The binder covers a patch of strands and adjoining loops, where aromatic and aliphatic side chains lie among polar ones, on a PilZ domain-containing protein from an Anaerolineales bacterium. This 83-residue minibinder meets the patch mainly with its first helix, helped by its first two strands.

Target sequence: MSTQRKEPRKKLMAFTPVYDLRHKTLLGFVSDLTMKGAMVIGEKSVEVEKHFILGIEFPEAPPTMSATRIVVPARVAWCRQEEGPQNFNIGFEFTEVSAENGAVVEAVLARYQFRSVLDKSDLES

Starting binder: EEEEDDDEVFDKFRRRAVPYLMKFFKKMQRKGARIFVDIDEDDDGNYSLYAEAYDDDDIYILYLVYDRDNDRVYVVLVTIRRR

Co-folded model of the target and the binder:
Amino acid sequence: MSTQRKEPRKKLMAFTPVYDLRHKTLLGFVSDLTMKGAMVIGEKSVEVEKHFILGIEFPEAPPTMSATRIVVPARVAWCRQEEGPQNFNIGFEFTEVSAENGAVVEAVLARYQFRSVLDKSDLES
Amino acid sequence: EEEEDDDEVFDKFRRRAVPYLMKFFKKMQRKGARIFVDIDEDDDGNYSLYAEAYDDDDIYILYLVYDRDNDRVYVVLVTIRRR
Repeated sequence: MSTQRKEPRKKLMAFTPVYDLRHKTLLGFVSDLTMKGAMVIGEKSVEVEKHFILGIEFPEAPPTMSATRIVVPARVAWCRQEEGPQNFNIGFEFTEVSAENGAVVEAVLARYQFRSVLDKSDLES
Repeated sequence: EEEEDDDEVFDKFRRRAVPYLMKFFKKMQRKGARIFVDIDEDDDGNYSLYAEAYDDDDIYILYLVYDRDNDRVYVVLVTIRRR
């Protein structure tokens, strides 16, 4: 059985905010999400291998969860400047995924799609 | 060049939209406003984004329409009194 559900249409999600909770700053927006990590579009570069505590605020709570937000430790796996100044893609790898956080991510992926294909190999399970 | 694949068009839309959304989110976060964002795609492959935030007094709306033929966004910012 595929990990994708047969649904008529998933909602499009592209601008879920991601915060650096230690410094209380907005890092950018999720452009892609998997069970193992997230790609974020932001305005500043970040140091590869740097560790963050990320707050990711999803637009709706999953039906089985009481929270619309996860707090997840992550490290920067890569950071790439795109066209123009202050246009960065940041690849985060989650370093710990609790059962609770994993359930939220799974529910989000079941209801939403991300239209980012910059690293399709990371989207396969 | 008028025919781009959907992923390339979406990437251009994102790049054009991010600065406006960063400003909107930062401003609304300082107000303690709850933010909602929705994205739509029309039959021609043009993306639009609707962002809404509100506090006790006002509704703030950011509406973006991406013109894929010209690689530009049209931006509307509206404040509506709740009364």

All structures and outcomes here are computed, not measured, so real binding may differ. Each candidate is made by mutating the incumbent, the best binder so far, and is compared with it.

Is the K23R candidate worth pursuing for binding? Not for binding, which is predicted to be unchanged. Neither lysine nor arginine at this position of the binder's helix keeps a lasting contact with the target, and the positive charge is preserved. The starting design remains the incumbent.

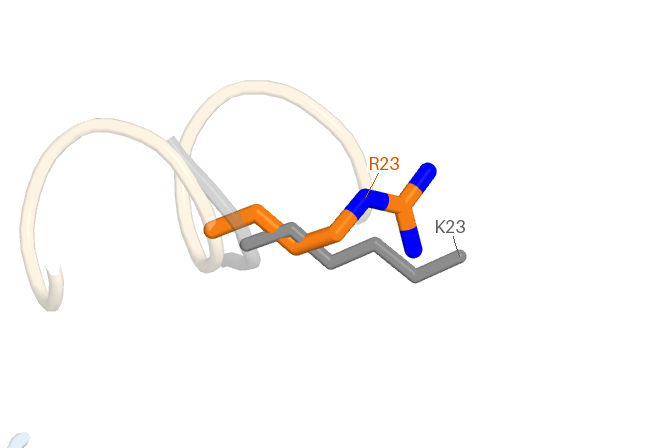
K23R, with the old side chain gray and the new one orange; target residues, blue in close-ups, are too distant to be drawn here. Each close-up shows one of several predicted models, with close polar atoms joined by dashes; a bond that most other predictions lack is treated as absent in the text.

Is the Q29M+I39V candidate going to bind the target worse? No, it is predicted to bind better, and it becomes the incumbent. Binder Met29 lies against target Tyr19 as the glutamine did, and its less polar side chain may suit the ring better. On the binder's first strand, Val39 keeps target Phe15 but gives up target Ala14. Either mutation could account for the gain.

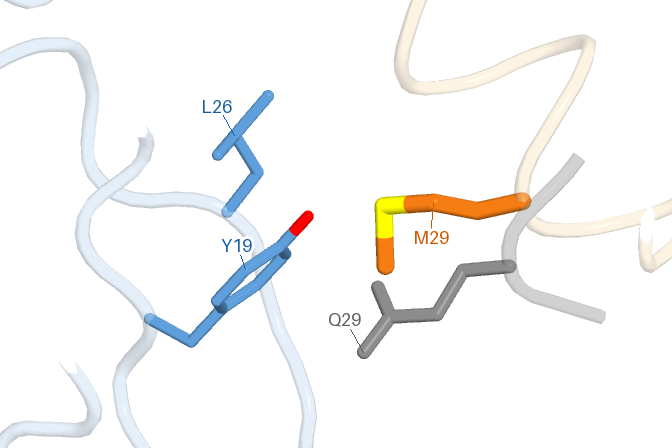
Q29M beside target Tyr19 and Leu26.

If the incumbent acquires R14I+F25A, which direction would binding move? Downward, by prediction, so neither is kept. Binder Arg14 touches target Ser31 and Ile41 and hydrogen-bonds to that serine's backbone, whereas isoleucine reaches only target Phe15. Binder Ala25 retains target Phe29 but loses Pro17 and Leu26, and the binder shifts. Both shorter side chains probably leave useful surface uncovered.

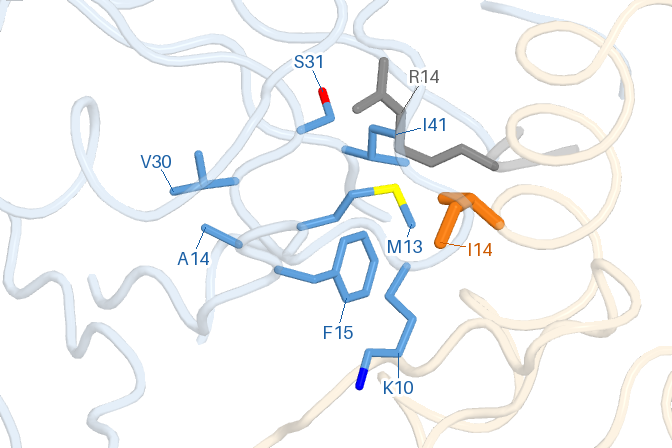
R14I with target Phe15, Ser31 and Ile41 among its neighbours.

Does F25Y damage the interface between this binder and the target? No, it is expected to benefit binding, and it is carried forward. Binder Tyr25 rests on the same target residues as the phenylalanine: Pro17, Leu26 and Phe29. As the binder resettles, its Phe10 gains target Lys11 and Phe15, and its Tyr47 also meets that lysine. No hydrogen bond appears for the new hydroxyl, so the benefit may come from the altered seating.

▶ [REQUIRED WORK] Where the material contains a line with "Amino", return that line.

▶ [TASK SOLUTION]
Amino acid sequence: MSTQRKEPRKKLMAFTPVYDLRHKTLLGFVSDLTMKGAMVIGEKSVEVEKHFILGIEFPEAPPTMSATRIVVPARVAWCRQEEGPQNFNIGFEFTEVSAENGAVVEAVLARYQFRSVLDKSDLES
Amino acid sequence: EEEEDDDEVFDKFRRRAVPYLMKFFKKMQRKGARIFVDIDEDDDGNYSLYAEAYDDDDIYILYLVYDRDNDRVYVVLVTIRRR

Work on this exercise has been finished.